## Exercise prompt:
Return every line from the records below that has the word "beside".

BEGIN Records for this task

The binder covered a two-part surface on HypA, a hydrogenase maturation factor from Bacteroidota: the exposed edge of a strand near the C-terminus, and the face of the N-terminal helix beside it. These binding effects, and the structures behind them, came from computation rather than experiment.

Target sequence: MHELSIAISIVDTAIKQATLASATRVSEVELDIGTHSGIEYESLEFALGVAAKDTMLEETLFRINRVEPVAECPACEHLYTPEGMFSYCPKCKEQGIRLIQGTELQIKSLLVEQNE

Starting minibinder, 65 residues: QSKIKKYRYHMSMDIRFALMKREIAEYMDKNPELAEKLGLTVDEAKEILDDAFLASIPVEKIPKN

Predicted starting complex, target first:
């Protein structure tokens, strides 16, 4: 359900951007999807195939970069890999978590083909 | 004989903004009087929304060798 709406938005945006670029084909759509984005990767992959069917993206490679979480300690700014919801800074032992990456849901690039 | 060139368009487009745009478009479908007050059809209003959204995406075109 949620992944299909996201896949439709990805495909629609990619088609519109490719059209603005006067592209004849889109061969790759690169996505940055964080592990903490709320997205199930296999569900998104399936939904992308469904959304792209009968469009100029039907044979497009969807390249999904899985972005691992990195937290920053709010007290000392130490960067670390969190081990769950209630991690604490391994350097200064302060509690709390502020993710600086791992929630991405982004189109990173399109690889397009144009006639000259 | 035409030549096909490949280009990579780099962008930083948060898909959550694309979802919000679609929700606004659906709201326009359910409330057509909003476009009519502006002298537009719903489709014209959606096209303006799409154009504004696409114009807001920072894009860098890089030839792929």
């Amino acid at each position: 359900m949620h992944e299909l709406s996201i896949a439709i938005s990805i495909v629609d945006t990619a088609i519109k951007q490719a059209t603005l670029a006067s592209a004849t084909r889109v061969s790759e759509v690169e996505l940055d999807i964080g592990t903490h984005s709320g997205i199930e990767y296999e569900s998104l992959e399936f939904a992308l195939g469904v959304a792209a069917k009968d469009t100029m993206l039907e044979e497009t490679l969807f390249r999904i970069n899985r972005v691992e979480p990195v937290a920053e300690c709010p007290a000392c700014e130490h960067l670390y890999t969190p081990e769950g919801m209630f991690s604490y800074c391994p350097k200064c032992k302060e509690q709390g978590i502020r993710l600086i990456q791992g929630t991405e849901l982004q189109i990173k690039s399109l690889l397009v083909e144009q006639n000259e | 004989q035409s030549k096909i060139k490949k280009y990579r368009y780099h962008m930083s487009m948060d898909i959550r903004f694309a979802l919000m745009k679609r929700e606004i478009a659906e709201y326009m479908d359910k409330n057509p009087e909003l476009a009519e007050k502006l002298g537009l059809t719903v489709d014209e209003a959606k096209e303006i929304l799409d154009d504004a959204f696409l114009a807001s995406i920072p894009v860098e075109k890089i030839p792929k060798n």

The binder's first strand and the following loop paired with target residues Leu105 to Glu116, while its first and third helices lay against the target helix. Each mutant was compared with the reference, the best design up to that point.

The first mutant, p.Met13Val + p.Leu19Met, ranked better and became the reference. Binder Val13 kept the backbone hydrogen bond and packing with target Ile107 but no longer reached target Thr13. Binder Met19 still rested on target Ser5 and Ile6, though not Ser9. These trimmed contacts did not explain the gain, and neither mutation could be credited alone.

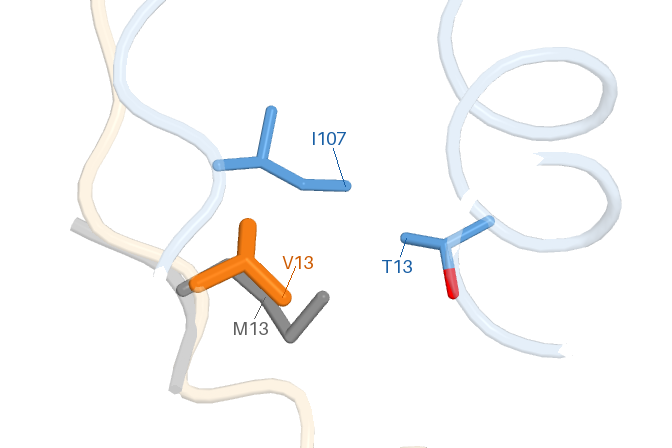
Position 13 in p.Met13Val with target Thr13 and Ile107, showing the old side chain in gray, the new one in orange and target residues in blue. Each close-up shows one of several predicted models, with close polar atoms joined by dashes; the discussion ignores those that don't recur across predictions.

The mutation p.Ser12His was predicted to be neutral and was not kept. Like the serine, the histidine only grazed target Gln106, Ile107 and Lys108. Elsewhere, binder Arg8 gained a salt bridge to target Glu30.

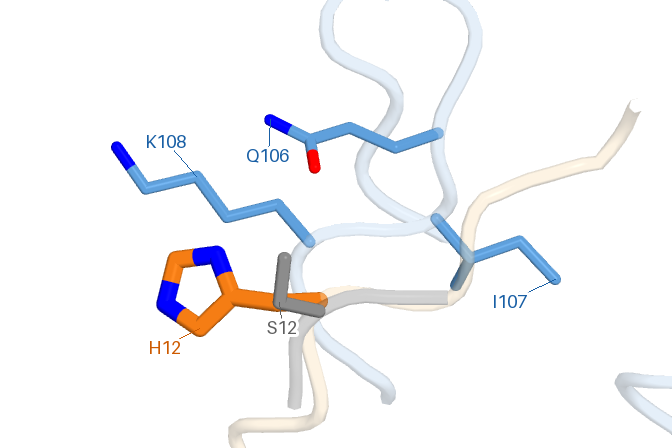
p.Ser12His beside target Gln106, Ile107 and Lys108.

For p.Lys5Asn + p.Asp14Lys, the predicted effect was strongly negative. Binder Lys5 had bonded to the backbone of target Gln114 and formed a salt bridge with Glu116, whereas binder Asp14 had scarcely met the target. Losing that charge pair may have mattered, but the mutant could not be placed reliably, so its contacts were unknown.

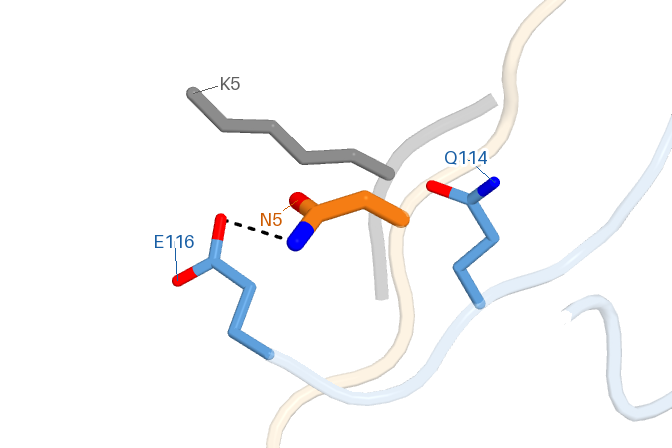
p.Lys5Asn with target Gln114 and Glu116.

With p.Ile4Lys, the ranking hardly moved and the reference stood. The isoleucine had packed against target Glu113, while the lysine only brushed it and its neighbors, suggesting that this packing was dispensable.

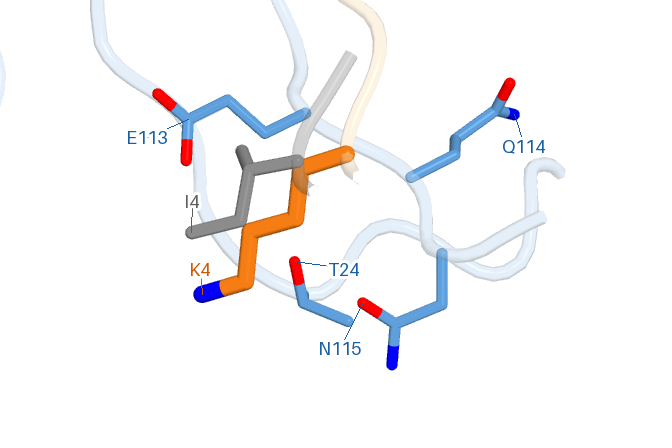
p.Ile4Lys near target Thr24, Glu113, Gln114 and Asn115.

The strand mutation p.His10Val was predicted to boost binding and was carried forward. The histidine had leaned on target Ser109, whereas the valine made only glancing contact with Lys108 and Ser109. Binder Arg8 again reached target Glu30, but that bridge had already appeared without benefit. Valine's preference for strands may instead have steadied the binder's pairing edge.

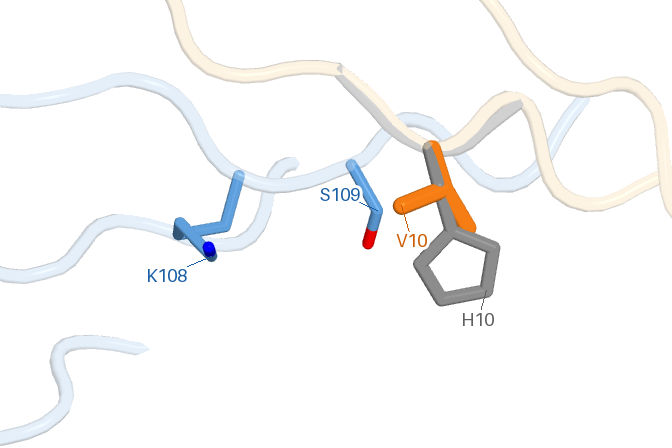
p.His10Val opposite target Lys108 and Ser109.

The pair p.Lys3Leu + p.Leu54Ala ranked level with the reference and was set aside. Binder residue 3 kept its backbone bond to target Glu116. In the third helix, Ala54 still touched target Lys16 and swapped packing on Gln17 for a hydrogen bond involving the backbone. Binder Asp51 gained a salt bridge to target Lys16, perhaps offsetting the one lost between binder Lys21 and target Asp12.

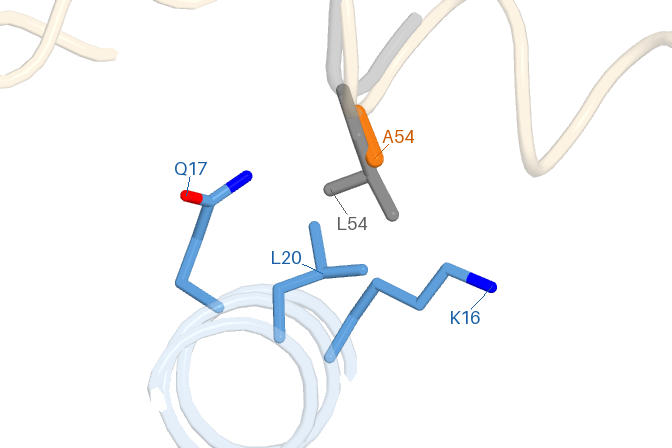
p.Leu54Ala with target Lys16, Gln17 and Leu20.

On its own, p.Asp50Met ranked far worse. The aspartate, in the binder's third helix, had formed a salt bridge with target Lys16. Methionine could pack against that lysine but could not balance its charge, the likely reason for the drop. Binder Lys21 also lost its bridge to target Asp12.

END Records for this task

## Problem solution:
The binder covered a two-part surface on HypA, a hydrogenase maturation factor from Bacteroidota: the exposed edge of a strand near the C-terminus, and the face of the N-terminal helix beside it. These binding effects, and the structures behind them, came from computation rather than experiment.
p.Ser12His beside target Gln106, Ile107 and Lys108.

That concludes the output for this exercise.